Data tracking and reporting company Sumfood brought out its free app, FoodSpies, on December 1 to give consumers information on which supermarkets had the cheapest grocery prices by working out the cost of each “total shopping” haul.
Sumfood’s Dr Helen Darling said the aim was to “drive supermarkets towards fairer and more transparent pricing” by revealing the price differences between retailers.
It follows the announcement by the Government earlier this year to set up a new watchdog to ensure supermarkets weren’t ripping off shoppers.
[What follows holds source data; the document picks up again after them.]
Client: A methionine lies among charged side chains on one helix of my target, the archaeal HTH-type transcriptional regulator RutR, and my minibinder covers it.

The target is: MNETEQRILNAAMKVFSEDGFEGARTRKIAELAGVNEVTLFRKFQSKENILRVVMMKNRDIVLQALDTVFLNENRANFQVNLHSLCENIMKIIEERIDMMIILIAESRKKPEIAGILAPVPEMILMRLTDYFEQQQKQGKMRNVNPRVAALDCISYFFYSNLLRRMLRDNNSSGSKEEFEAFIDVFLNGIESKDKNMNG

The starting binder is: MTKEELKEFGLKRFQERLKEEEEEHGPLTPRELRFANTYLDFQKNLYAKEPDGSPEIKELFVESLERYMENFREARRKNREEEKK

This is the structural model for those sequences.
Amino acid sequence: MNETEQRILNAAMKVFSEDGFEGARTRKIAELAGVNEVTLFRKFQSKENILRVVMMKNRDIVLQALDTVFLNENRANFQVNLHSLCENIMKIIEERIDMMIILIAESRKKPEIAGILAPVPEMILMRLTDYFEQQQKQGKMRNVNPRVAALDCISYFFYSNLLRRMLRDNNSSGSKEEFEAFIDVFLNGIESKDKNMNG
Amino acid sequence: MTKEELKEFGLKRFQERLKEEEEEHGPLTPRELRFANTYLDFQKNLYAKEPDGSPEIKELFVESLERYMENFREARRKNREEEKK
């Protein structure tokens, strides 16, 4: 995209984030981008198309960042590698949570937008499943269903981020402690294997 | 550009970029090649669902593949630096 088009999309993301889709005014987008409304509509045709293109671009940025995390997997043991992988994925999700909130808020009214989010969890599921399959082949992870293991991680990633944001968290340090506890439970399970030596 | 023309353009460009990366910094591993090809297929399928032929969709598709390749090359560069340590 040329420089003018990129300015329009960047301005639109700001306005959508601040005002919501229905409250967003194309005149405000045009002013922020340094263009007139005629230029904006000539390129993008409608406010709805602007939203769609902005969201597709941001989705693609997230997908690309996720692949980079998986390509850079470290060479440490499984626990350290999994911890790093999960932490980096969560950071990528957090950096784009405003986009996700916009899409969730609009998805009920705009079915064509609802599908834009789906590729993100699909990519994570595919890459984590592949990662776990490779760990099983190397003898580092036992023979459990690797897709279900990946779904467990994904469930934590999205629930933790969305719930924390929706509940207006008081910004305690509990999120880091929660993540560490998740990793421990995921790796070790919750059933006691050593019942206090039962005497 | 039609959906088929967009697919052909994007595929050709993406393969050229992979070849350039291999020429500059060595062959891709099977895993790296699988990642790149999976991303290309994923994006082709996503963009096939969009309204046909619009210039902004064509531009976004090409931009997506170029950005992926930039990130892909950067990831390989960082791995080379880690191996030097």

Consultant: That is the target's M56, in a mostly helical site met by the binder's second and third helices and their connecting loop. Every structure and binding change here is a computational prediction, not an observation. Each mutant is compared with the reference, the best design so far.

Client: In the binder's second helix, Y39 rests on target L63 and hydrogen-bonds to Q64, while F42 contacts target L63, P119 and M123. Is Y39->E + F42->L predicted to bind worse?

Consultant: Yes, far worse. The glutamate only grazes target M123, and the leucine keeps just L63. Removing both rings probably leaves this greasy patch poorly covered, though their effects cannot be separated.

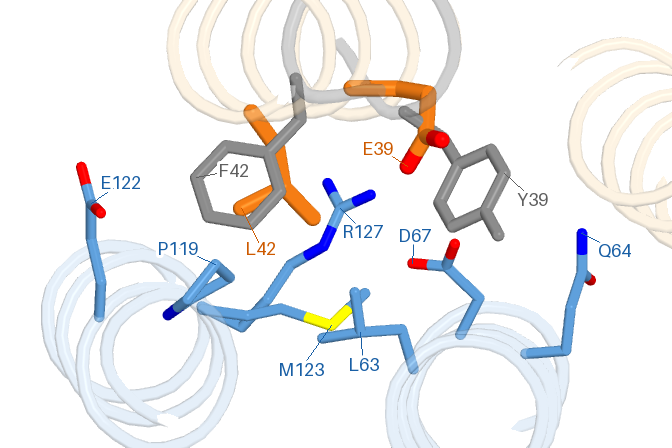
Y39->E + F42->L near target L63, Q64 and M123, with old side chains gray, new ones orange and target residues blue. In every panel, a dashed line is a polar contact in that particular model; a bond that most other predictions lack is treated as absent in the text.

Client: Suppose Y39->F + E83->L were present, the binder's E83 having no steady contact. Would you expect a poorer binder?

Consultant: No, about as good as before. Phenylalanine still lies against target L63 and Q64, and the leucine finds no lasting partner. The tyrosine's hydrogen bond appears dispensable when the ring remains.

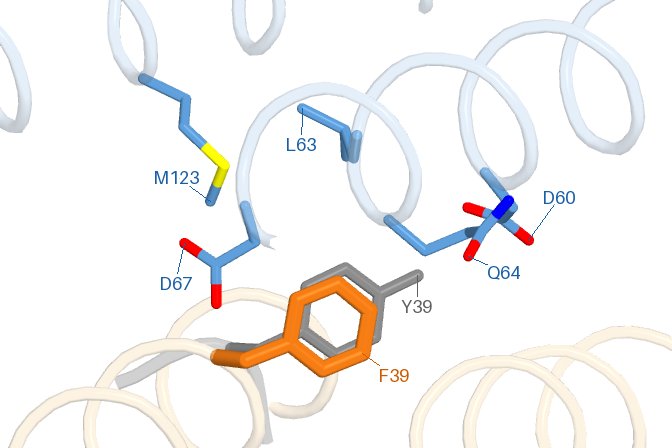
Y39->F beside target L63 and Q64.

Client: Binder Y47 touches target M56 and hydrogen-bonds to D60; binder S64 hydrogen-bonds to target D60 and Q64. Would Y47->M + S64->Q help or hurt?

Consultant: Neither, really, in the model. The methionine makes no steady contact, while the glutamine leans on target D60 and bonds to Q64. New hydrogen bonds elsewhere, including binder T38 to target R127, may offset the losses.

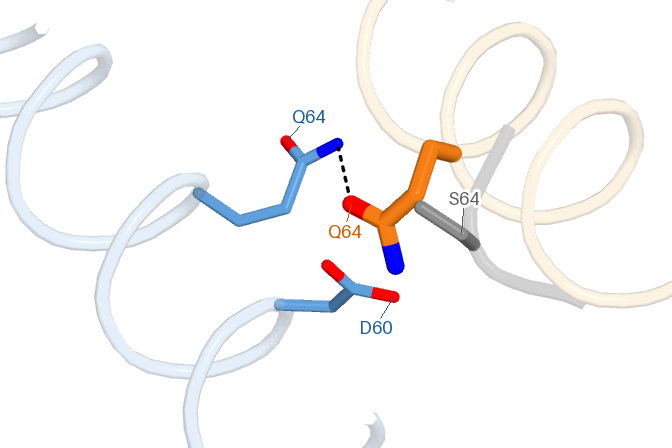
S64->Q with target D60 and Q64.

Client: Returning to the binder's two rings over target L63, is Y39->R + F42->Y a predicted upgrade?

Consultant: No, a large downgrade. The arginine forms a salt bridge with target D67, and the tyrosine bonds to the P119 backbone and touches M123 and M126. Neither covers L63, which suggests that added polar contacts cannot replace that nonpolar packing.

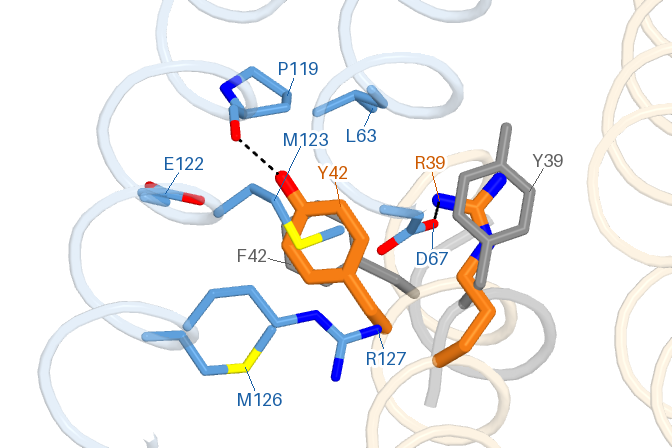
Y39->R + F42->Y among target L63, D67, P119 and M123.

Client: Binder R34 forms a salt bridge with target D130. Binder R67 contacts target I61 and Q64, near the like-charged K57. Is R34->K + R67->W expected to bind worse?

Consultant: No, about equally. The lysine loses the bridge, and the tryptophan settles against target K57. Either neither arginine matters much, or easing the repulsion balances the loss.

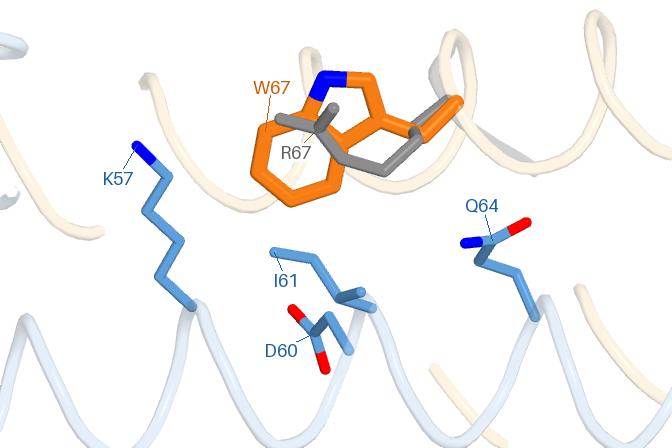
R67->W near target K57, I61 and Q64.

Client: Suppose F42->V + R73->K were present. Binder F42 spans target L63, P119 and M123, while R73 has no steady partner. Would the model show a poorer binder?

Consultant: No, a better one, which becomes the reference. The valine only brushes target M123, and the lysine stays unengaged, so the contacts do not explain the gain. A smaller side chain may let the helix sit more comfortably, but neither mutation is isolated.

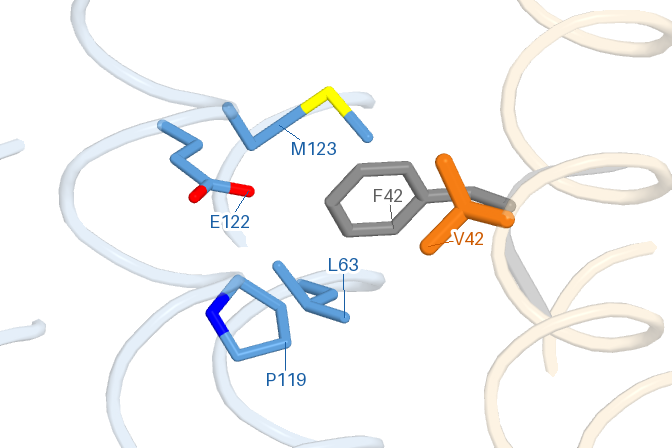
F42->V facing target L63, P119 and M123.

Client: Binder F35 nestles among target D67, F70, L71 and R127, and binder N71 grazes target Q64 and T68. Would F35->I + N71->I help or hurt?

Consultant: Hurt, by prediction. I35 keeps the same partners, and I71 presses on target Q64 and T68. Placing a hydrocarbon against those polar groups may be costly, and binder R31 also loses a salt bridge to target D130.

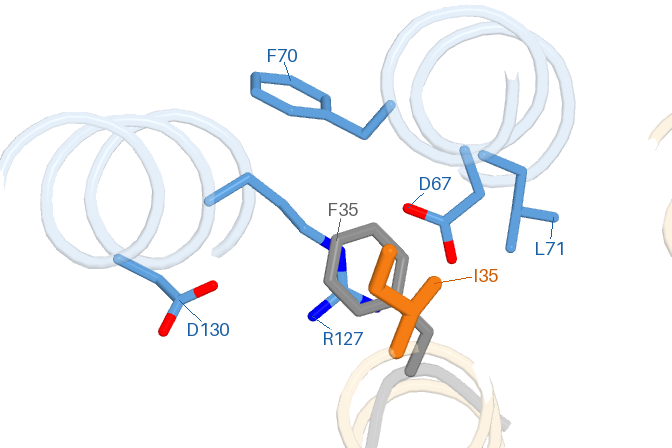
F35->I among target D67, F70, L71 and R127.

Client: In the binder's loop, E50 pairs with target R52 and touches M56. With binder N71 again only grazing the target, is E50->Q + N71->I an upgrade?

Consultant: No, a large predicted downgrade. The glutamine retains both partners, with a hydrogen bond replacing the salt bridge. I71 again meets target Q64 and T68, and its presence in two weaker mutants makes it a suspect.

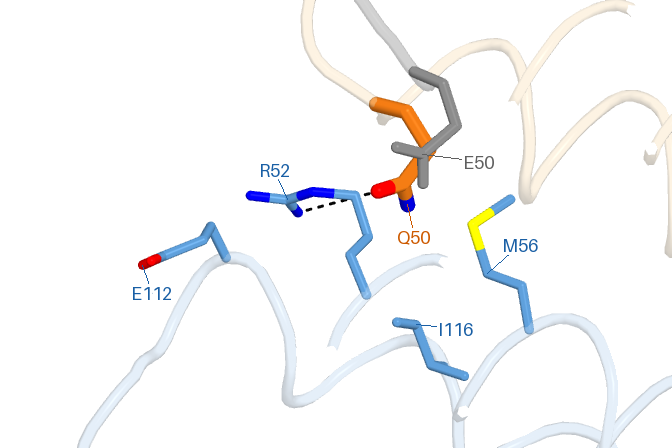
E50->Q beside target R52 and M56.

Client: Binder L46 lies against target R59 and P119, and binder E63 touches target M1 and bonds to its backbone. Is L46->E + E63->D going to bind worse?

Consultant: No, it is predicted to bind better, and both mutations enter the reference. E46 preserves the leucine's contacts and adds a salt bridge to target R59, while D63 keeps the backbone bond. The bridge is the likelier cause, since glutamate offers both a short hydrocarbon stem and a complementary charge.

A Grocery Commissioner would hold the sector to account and ramp up competition.
An inquiry by the Commerce Commission, released in March, found the two big supermarket chains, Woolworths and Foodstuffs, were using their dominant market petition to push excess risks, costs and uncertainty on to suppliers.
Initial findings confirmed shoppers’ suspicions that they were not getting a fair deal.
Foodstuffs and Woolworths make up 80 per cent of the industry in this country. That dominance is partly blamed for New Zealand having the fifth-highest prices at the checkout among 38 OECD countries.
The Herald reported last month that the annual increase in food prices had reached a 14-year high of 10.1 per cent. Stats NZ data showed food prices jumped 0.8 per cent in the month of October - and fruit and vegetable prices increased by 17 per cent in a year.
Sumfood’s food pricing tool revealed there were inconsistencies between different supermarkets in the same and other suburbs. FoodSpies was designed to use crowd-sourced data from consumers to calculate the average price of a supermarket shop.
Darling said, “We know that where you live has an impact on what you pay at the supermarket – it’s time for some transparency. It’s exciting. We hope this will help.
“We’ve been thinking about it for a while - you know, ‘we really should be doing something about this’, and then the cost of living crisis kicked in and we needed to fast track it.”
The app calculates the average price of a full supermarket trip, such as a big weekly shop, and takes into account how many people were being fed by each buy. Shoppers could log on and see the average price for supermarkets in their region.
“Now we need people to start sharing the price of their shop,” Darling said. The app required “innovative” people to start using it and upload the prices they paid.
“As the amount of data builds, supermarkets will no longer be able to hide behind price differences,” Sumfood said in a statement.
Darling said the idea for the app came from her “young, motivated team who are committed to making food systems safer and fairer”.
Sumfood has collected reports on food issues, including concerns about food preparation and hygiene or contaminants and foreign objects in products, for the past two years. It then gives consumers advice on what to do and who to contact.